• WORK TO BE COMPLETED: Print the data that follows exactly as it stands, from its first line through the line containing "Engineer: Binder F106, in", and stop there.

• DATA SHOWN:
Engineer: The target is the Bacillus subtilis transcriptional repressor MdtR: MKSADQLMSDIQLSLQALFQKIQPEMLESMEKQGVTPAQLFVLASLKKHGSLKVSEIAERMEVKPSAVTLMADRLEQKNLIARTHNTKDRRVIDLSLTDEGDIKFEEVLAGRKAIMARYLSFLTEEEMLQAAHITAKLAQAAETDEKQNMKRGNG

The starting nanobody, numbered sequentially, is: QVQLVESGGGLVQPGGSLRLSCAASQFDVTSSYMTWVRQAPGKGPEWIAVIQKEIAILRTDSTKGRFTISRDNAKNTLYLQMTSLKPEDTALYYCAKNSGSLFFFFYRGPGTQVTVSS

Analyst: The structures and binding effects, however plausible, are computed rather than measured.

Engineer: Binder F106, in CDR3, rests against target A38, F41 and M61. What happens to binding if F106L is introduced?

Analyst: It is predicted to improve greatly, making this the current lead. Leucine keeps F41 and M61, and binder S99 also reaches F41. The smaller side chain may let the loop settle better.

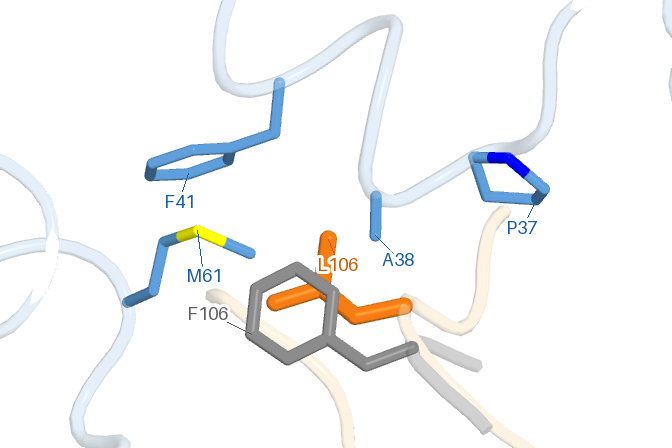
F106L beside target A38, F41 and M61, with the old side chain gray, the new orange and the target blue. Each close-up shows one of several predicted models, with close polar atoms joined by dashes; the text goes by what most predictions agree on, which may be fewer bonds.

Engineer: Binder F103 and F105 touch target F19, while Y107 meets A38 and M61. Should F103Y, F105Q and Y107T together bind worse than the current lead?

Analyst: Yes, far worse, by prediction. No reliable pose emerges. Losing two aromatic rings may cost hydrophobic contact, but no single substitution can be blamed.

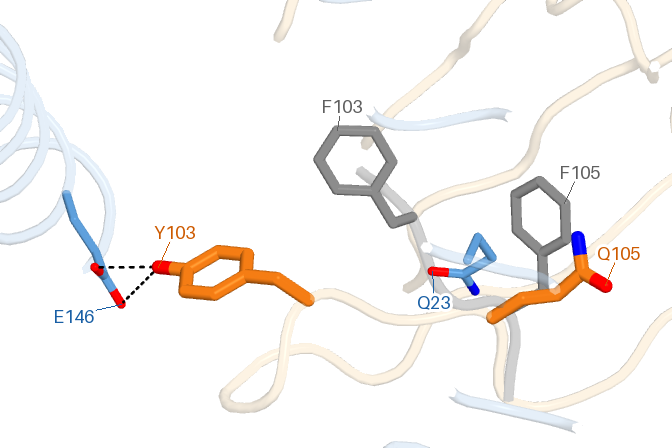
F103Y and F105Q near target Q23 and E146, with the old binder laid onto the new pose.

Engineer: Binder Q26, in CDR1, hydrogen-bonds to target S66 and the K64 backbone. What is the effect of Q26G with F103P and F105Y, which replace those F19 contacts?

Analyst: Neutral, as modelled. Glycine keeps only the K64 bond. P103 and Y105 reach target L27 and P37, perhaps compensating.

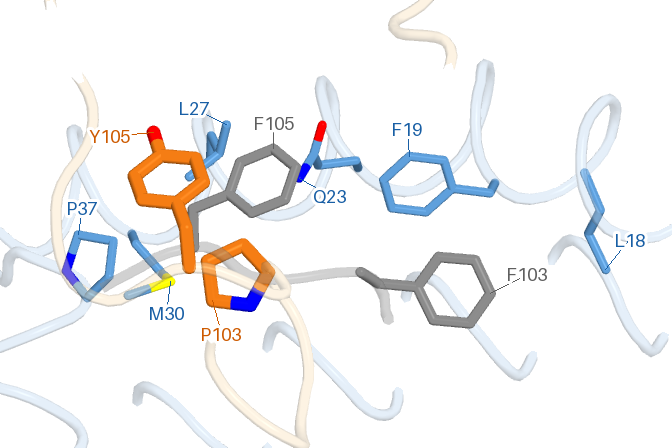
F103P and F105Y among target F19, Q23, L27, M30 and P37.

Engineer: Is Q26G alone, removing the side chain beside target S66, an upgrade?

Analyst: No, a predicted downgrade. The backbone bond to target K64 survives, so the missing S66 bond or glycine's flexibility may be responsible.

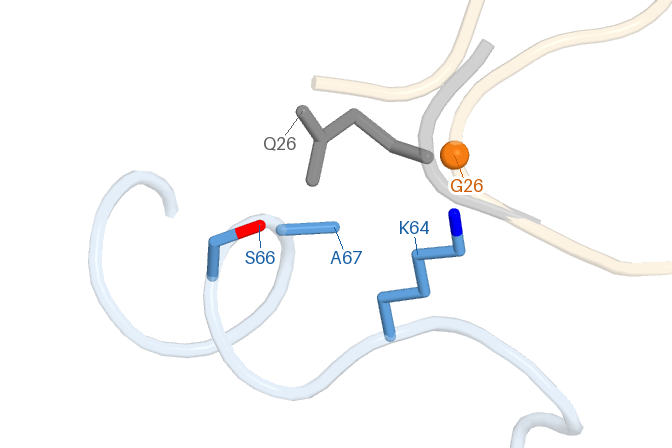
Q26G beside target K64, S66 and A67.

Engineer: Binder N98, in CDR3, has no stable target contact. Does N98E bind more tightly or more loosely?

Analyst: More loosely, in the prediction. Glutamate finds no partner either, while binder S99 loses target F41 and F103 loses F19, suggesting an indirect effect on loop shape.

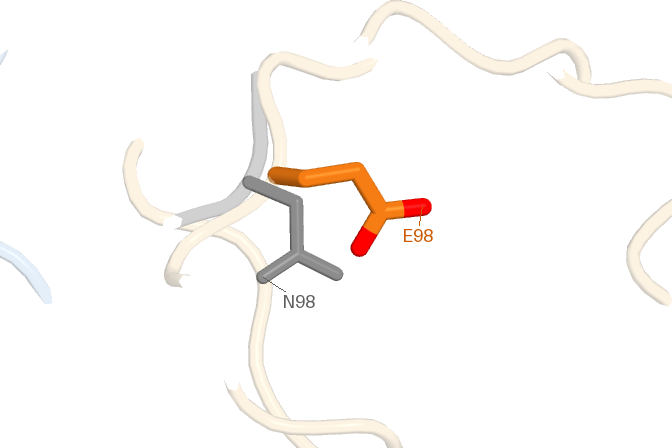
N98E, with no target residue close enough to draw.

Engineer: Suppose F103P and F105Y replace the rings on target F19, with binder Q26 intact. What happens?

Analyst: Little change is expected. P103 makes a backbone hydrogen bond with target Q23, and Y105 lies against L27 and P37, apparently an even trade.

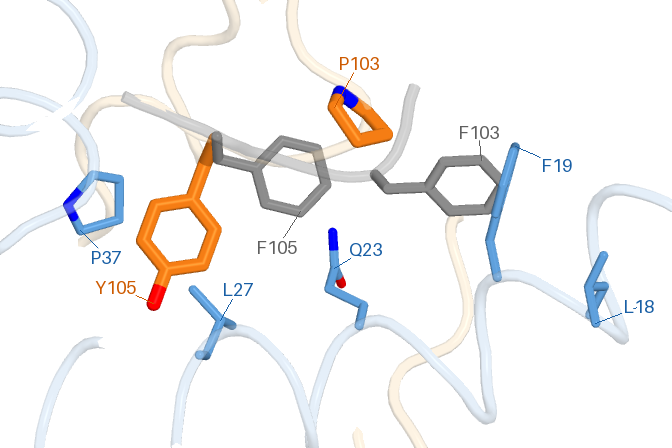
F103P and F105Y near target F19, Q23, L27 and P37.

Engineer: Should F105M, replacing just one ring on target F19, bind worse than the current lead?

• TASK SOLUTION:
Engineer: The target is the Bacillus subtilis transcriptional repressor MdtR: MKSADQLMSDIQLSLQALFQKIQPEMLESMEKQGVTPAQLFVLASLKKHGSLKVSEIAERMEVKPSAVTLMADRLEQKNLIARTHNTKDRRVIDLSLTDEGDIKFEEVLAGRKAIMARYLSFLTEEEMLQAAHITAKLAQAAETDEKQNMKRGNG

The starting nanobody, numbered sequentially, is: QVQLVESGGGLVQPGGSLRLSCAASQFDVTSSYMTWVRQAPGKGPEWIAVIQKEIAILRTDSTKGRFTISRDNAKNTLYLQMTSLKPEDTALYYCAKNSGSLFFFFYRGPGTQVTVSS

Analyst: The structures and binding effects, however plausible, are computed rather than measured.

Engineer: Binder F106, in CDR3, rests against target A38, F41 and M61. What happens to binding if F106L is introduced?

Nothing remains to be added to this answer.